▶ YOUR OBJECTIVE
Working from the records below, repeat exactly the lines starting at the line that contains "User: The target" and ending at the line that contains "16, 4: 079995939407910018492969996934899961207990129902009071", inclusive.

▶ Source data
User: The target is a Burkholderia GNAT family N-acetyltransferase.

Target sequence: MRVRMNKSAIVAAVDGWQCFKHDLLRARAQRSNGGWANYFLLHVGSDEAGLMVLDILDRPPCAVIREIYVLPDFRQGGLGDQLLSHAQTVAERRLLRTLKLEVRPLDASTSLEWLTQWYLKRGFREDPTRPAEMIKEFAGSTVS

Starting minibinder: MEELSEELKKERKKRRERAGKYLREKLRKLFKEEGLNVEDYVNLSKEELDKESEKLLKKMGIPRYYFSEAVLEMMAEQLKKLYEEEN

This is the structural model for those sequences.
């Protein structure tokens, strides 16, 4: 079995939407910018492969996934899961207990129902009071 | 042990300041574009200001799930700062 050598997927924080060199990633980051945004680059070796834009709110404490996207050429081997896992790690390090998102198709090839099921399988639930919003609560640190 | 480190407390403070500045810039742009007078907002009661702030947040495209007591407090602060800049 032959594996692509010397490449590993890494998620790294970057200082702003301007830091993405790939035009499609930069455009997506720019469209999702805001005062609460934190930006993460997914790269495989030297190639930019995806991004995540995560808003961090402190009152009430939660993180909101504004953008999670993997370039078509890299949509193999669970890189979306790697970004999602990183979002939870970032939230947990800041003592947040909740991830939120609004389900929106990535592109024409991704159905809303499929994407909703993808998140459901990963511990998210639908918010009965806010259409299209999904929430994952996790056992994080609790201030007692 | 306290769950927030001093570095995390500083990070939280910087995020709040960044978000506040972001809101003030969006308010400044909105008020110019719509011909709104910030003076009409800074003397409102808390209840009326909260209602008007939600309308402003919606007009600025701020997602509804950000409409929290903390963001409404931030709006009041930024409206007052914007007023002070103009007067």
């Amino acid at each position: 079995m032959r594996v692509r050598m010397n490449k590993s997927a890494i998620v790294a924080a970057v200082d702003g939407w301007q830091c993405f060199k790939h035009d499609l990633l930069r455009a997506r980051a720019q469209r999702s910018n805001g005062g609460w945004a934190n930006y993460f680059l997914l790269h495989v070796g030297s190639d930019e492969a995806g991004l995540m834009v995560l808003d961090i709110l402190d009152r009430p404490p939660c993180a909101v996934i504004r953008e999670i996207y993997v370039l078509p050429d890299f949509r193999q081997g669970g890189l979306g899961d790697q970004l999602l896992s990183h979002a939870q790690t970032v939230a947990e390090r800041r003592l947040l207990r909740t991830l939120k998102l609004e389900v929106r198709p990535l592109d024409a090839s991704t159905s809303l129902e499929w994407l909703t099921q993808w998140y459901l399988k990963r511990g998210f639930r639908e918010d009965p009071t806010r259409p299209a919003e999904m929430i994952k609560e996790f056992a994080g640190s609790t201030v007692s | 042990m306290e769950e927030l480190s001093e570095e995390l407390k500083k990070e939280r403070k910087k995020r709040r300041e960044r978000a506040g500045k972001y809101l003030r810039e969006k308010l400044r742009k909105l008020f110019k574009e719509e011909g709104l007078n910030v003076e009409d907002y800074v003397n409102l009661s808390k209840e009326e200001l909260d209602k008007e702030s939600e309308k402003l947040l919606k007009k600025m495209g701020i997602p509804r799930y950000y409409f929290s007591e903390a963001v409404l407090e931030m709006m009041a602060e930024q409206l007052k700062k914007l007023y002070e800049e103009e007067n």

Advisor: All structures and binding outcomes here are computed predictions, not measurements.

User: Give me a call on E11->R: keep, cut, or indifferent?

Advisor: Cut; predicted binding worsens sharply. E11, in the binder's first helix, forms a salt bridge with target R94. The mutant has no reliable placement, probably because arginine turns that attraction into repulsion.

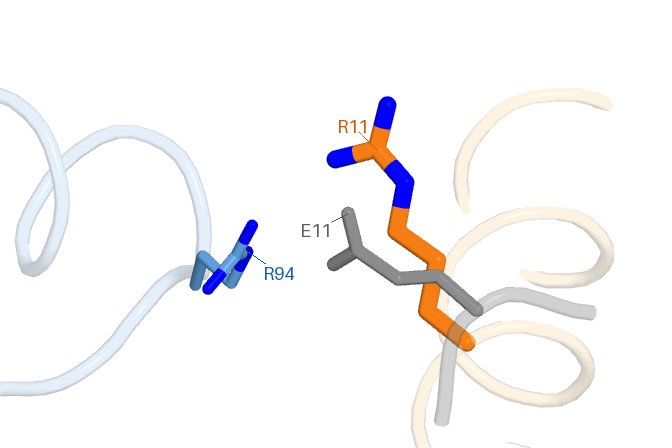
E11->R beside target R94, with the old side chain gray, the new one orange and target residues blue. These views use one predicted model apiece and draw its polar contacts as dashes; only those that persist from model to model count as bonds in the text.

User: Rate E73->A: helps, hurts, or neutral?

--

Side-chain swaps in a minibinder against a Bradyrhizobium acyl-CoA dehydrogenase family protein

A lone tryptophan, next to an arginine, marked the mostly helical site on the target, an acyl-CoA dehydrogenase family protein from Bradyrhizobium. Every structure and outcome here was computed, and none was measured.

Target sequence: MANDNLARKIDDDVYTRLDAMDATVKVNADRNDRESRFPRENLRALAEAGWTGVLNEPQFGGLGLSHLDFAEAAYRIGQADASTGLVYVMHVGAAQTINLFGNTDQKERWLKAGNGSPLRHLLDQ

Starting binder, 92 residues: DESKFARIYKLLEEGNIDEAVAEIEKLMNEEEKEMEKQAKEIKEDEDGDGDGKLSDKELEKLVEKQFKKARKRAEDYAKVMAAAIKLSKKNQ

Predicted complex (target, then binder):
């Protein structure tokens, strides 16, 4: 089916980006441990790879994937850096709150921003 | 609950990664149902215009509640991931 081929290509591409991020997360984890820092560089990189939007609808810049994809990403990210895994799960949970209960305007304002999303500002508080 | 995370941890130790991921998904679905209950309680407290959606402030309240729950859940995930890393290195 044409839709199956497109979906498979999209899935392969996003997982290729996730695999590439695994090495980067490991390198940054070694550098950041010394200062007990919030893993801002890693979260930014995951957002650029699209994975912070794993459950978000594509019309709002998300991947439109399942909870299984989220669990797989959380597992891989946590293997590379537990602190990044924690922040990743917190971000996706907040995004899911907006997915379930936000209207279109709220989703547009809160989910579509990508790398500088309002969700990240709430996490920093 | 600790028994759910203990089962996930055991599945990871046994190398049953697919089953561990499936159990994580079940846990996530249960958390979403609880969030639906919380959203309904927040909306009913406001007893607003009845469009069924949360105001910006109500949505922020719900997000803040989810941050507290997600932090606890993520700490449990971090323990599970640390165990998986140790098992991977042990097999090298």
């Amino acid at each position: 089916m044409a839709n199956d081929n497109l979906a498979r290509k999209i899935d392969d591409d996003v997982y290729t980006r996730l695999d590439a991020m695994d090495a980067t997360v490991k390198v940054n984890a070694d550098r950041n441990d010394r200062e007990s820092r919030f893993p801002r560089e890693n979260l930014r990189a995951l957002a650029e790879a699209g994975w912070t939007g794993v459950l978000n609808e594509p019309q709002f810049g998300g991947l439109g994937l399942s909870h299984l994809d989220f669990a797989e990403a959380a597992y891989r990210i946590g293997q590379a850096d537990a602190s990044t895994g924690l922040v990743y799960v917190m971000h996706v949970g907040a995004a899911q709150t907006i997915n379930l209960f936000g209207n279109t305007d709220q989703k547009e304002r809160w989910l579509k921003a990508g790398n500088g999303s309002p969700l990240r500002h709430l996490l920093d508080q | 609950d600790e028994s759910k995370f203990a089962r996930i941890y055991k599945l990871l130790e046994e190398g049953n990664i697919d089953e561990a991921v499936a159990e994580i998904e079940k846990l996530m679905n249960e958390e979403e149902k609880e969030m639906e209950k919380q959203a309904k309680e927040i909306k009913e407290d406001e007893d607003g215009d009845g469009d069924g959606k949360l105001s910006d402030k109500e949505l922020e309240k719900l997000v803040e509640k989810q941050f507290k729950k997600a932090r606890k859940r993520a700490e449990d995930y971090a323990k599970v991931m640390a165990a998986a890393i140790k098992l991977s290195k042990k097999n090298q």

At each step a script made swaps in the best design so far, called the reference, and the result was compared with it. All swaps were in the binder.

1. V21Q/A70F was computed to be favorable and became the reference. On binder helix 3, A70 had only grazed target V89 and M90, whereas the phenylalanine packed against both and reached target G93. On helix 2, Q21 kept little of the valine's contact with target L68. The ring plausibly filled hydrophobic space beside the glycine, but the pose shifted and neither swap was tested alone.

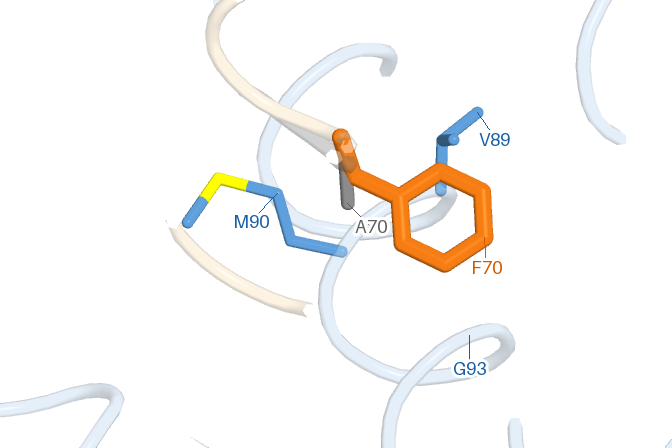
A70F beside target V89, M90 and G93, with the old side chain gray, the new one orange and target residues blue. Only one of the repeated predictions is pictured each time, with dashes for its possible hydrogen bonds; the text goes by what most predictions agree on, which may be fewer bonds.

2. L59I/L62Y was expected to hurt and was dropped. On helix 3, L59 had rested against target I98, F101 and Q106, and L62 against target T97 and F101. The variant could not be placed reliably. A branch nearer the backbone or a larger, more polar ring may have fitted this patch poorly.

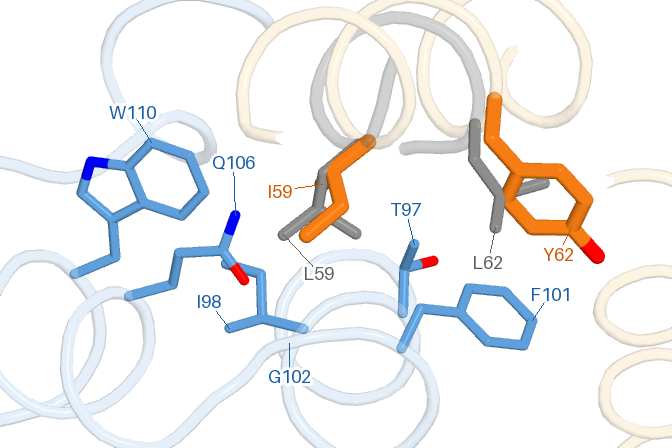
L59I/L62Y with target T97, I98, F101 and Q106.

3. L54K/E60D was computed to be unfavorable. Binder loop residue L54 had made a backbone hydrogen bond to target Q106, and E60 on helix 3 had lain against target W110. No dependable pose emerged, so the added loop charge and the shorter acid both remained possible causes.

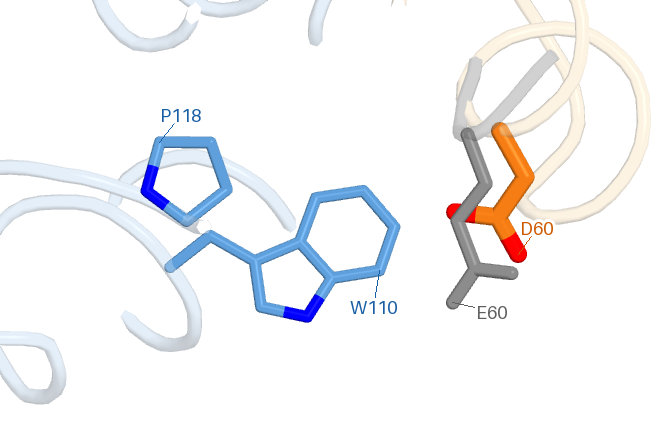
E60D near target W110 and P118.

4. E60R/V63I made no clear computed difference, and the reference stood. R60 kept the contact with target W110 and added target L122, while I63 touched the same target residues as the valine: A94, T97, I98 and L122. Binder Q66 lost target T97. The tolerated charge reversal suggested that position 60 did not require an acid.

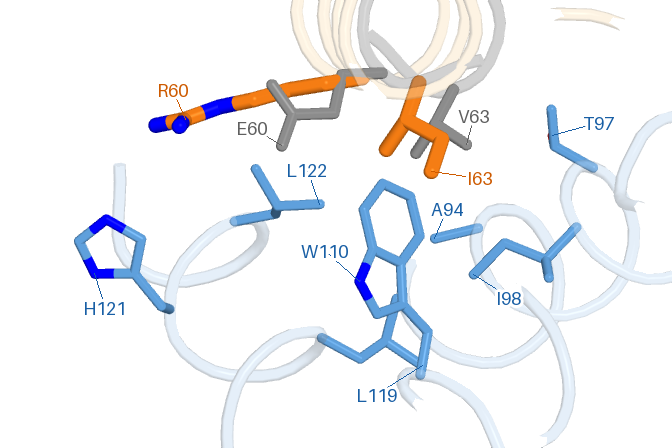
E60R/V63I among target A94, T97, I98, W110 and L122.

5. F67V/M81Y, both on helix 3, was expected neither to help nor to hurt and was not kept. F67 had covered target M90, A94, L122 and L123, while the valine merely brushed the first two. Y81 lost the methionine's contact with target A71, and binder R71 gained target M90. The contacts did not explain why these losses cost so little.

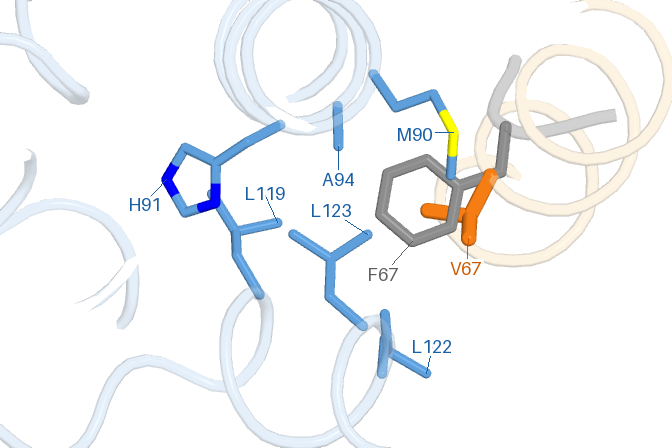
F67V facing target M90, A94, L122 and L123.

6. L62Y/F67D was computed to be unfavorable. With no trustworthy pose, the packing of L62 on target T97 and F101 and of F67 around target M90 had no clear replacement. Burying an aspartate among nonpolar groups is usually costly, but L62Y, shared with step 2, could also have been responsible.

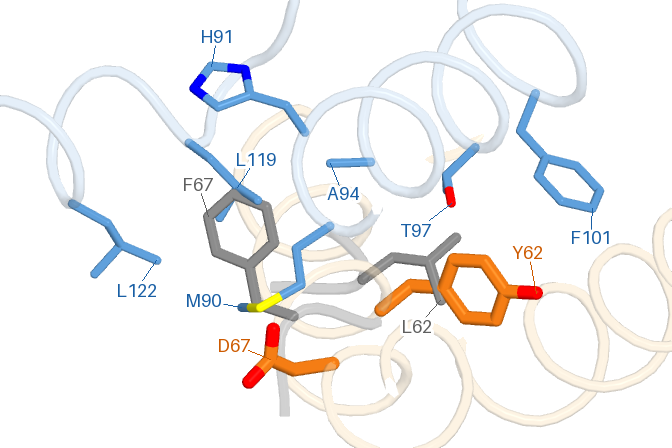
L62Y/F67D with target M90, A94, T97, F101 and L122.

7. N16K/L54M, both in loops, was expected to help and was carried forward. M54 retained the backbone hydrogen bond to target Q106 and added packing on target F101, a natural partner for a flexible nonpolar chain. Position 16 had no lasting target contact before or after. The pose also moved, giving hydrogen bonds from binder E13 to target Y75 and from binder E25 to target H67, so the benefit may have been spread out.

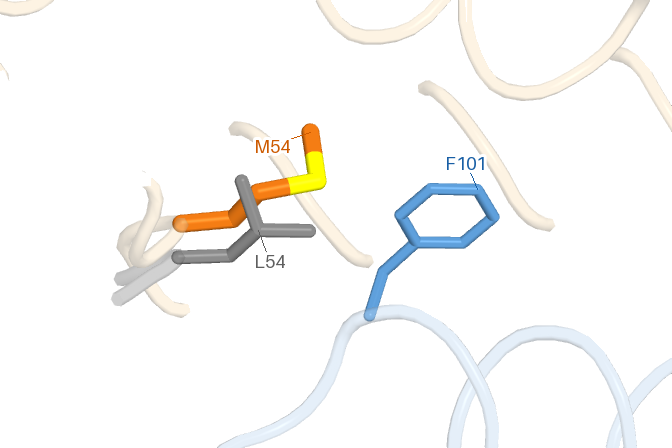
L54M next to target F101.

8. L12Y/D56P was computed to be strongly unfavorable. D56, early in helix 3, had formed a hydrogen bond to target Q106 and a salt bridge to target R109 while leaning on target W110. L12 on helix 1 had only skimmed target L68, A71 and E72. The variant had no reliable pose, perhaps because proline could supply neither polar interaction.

▶ PROBLEM SOLUTION
User: The target is a Burkholderia GNAT family N-acetyltransferase.

Target sequence: MRVRMNKSAIVAAVDGWQCFKHDLLRARAQRSNGGWANYFLLHVGSDEAGLMVLDILDRPPCAVIREIYVLPDFRQGGLGDQLLSHAQTVAERRLLRTLKLEVRPLDASTSLEWLTQWYLKRGFREDPTRPAEMIKEFAGSTVS

Starting minibinder: MEELSEELKKERKKRRERAGKYLREKLRKLFKEEGLNVEDYVNLSKEELDKESEKLLKKMGIPRYYFSEAVLEMMAEQLKKLYEEEN

This is the structural model for those sequences.
């Protein structure tokens, strides 16, 4: 079995939407910018492969996934899961207990129902009071 | 042990300041574009200001799930700062 050598997927924080060199990633980051945004680059070796834009709110404490996207050429081997896992790690390090998102198709090839099921399988639930919003609560640190 | 480190407390403070500045810039742009007078907002009661702030947040495209007591407090602060800049 032959594996692509010397490449590993890494998620790294970057200082702003301007830091993405790939035009499609930069455009997506720019469209999702805001005062609460934190930006993460997914790269495989030297190639930019995806991004995540995560808003961090402190009152009430939660993180909101504004953008999670993997370039078509890299949509193999669970890189979306790697970004999602990183979002939870970032939230947990800041003592947040909740991830939120609004389900929106990535592109024409991704159905809303499929994407909703993808998140459901990963511990998210639908918010009965806010259409299209999904929430994952996790056992994080609790201030007692 | 306290769950927030001093570095995390500083990070939280910087995020709040960044978000506040972001809101003030969006308010400044909105008020110019719509011909709104910030003076009409800074003397409102808390209840009326909260209602008007939600309308402003919606007009600025701020997602509804950000409409929290903390963001409404931030709006009041930024409206007052914007007023002070103009007067």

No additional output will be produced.